Themenüberblick

Erstes politisches Attentat in 40 Jahren

Bei einer Siegesfeier der kanadischen Separatisten in der französischsprachigen Provinz Quebec ist ein Mensch erschossen worden. Ein weiterer Teilnehmer sei verletzt worden, teilte die Polizei am Mittwoch mit.

Ein Mann habe während der Rede der Vorsitzenden der Parti Quebecois (PQ), Pauline Marois, in einem Konzertsaal von Montreal das Feuer eröffnet, so die Polizei. Marois wurde während ihrer Rede von Leibwächtern von der Bühne geholt. Sie blieb unverletzt. Die 63-Jährige trat anschließend wieder ans Mikrofon und forderte ihre Parteifreude auf, den Saal ruhig zu verlassen.

Pauline Marois

AP/The Canadian Press/Graham Hughes

Marois wird in Sicherheit gebracht

Bei Hintereingang Feuer gelegt

Der mutmaßliche Attentäter rief laut Kameraaufzeichnungen in gebrochenem Französisch: „Die Engländer wachen auf.“ Der Täter legte außerdem am Hintereingang des Gebäudes Feuer. Er wollte damit offenbar einen Fluchtweg blockieren. Der etwa 50-jährige Mann wurde später außerhalb des Tagungsortes im Zentrum von Montreal festgenommen. Die tödlichen Schüsse erschüttern das für seine vergleichsweise niedrige Kriminalitätsrate bekannte Kanada, in dem der letzte politisch motivierte Mord mehr als 40 Jahre zurückliegt.

Separatisten vor Wahltriumph

Nach ersten Hochrechnungen kam die PQ bei der Wahl am Dienstag (Ortszeit) auf 32 Prozent der Stimmen. Erstmals in der Geschichte wird damit Quebec mit Marois künftig vermutlich von einer Frau regiert. Die Separatisten treten, wenn sich eine Abspaltung nicht vollziehen lässt, für eine größtmögliche Souveränität vom übrigen, englischsprachigen Kanada ein.

Die Liberalen, seit neun Jahren Regierungspartei, folgten mit 31 Prozent der Stimmen. Für die Konservativen stimmten demnach 27 Prozent. Bestätigt sich dieser Trend, der sich nach Auszählung von 97 Prozent der Stimmen abgezeichnet hatte, haben die Separatisten im Parlament 55 Sitze. Die Liberalen kommen dann auf 49 und die erst zehn Monate zuvor gegründete konservative Koalition für Quebecs Zukunft auf 19 Sitze.

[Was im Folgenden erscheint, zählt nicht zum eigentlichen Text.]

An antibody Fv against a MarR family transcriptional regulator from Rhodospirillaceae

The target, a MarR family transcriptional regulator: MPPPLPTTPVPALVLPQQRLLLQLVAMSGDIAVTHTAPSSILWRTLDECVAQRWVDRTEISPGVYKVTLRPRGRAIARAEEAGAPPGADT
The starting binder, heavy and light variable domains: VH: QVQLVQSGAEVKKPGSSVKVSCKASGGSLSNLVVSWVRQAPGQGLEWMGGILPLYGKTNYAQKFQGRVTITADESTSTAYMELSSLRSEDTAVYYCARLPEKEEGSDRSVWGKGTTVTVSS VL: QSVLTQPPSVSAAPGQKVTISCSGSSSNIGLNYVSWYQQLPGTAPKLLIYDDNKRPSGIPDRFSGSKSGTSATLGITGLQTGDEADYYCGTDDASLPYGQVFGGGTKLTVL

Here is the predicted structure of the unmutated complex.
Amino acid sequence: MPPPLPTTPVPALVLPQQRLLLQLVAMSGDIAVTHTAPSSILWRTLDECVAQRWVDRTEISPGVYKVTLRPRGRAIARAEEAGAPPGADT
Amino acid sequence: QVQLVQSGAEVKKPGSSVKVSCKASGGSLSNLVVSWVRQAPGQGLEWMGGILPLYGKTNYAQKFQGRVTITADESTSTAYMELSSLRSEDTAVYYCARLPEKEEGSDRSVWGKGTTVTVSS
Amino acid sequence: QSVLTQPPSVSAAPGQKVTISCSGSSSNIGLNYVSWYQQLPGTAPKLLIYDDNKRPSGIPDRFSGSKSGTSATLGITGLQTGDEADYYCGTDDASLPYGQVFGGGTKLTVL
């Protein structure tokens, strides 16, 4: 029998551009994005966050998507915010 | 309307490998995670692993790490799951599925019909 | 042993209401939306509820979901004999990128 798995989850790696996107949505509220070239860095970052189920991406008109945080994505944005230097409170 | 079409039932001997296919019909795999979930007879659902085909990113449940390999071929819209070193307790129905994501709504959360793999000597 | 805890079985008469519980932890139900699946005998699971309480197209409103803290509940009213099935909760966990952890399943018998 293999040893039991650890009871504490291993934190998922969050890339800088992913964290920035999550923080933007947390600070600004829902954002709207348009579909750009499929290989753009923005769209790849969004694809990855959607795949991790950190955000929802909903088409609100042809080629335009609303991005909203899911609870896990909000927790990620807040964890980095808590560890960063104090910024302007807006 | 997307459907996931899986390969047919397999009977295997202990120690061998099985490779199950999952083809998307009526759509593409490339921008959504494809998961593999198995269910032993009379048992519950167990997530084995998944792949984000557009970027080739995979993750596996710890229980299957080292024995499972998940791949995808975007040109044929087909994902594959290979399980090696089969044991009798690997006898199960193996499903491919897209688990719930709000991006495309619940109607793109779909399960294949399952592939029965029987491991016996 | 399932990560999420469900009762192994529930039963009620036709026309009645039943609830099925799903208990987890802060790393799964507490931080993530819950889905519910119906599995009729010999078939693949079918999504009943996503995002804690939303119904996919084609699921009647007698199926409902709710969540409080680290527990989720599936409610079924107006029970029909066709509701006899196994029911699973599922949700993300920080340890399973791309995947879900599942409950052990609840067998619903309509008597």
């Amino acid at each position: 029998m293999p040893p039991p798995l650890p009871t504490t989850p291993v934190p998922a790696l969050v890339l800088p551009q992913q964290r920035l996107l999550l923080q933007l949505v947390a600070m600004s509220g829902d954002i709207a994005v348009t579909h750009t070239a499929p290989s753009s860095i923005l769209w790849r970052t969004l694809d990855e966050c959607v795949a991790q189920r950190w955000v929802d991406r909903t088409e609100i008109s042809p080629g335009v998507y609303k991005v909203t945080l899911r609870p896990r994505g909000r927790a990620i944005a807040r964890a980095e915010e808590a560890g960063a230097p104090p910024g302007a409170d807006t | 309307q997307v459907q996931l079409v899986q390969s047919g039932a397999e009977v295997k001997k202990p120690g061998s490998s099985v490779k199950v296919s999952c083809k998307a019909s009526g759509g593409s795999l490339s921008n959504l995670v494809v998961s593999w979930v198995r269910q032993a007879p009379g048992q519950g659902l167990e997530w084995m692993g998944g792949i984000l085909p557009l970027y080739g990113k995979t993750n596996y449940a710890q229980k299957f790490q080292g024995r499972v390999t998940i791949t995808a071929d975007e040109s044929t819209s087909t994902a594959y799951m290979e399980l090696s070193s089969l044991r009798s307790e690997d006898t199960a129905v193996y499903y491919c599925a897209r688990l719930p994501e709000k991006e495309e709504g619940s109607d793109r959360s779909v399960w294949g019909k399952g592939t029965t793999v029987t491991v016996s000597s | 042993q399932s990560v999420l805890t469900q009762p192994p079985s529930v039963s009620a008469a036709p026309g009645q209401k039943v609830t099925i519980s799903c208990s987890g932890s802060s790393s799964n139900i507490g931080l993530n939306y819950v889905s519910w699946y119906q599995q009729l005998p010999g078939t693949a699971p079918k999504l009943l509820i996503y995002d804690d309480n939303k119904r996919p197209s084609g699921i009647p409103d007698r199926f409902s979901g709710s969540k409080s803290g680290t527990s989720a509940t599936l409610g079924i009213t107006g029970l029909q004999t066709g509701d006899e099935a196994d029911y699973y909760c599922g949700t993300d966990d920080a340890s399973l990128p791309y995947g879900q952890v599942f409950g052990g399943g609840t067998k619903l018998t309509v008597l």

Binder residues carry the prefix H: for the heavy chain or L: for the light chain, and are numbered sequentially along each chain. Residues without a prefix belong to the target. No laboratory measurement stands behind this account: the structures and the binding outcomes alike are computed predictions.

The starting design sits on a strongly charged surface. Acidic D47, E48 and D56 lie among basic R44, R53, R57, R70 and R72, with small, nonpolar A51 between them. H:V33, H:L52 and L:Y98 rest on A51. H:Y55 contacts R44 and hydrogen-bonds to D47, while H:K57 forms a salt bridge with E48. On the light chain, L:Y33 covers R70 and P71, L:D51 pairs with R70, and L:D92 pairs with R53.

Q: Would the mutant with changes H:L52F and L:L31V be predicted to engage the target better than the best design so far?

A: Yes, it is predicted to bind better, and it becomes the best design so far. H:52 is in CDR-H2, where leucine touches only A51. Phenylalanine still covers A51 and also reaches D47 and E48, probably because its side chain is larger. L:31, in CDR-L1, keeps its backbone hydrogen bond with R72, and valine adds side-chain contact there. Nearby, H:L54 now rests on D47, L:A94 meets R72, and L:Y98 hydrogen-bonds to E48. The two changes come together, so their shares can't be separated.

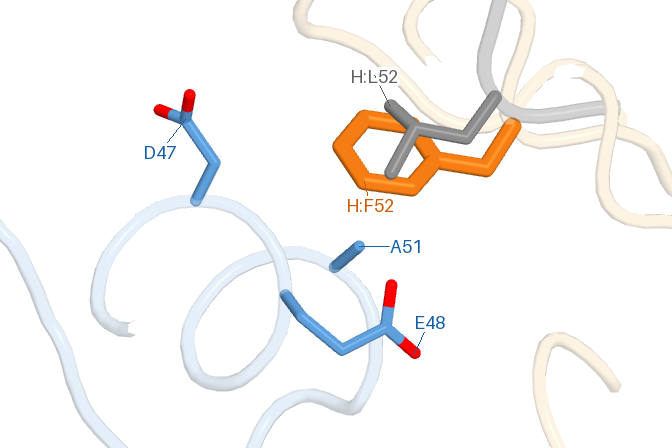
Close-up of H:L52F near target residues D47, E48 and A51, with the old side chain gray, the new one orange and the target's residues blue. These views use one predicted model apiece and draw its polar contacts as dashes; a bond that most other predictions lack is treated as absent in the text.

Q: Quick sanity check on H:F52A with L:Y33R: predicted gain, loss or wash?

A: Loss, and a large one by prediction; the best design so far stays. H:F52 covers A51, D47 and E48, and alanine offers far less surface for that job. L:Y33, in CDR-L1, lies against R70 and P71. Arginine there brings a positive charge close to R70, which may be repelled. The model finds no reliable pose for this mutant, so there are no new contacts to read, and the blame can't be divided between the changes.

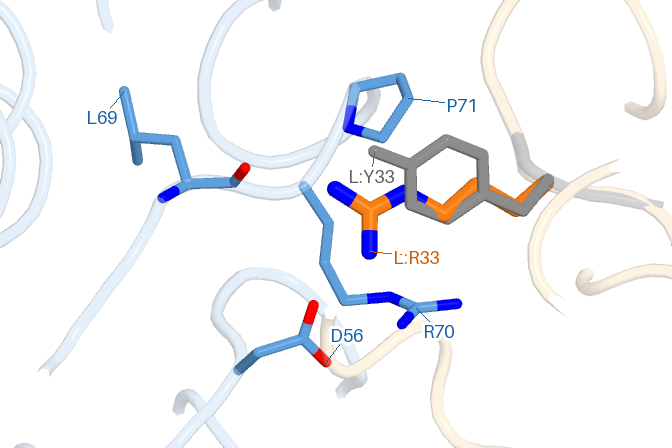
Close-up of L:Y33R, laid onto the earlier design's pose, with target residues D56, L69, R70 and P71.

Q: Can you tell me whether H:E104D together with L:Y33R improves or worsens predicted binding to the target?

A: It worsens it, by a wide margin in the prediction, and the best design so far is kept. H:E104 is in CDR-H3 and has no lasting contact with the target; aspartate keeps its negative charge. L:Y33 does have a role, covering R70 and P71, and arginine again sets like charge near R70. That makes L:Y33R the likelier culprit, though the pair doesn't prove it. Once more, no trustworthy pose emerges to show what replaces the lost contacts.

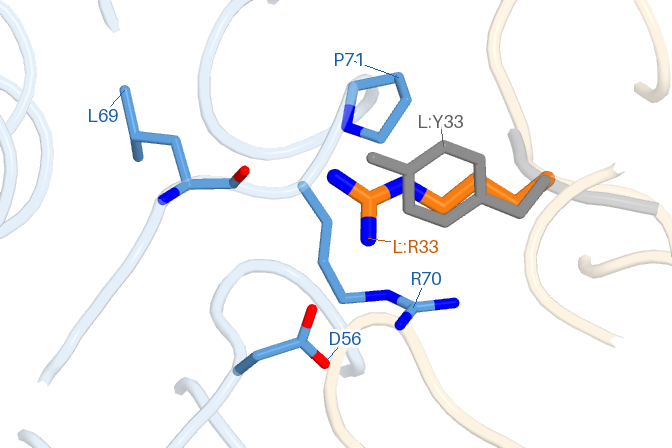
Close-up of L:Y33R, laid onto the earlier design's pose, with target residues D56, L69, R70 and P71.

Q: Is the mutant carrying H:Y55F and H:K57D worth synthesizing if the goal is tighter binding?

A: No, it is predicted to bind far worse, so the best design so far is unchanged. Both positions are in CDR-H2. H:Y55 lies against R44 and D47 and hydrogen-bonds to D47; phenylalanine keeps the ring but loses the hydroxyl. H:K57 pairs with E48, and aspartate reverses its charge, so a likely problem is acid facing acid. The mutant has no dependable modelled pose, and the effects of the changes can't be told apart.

Provinz mit acht Millionen Einwohnern

Die sozialdemokratisch orientierte Partei Quebec Solidaire hätte mit sechs Prozent der Stimmen Chancen auf zwei Sitze. Es gab noch 15 weitere Parteien auf dem Stimmzettel, keine von ihnen hatte aber eine Chance auf den Einzug ins Parlament in der Hauptstadt Quebec. In der Provinz Quebec leben etwa acht Millionen Menschen, von denen knapp sechs Millionen wahlberechtigt sind. Die meisten sprechen Französisch. Es ist die einzige der zehn kanadischen Provinzen, in der nicht Englisch die Hauptsprache ist.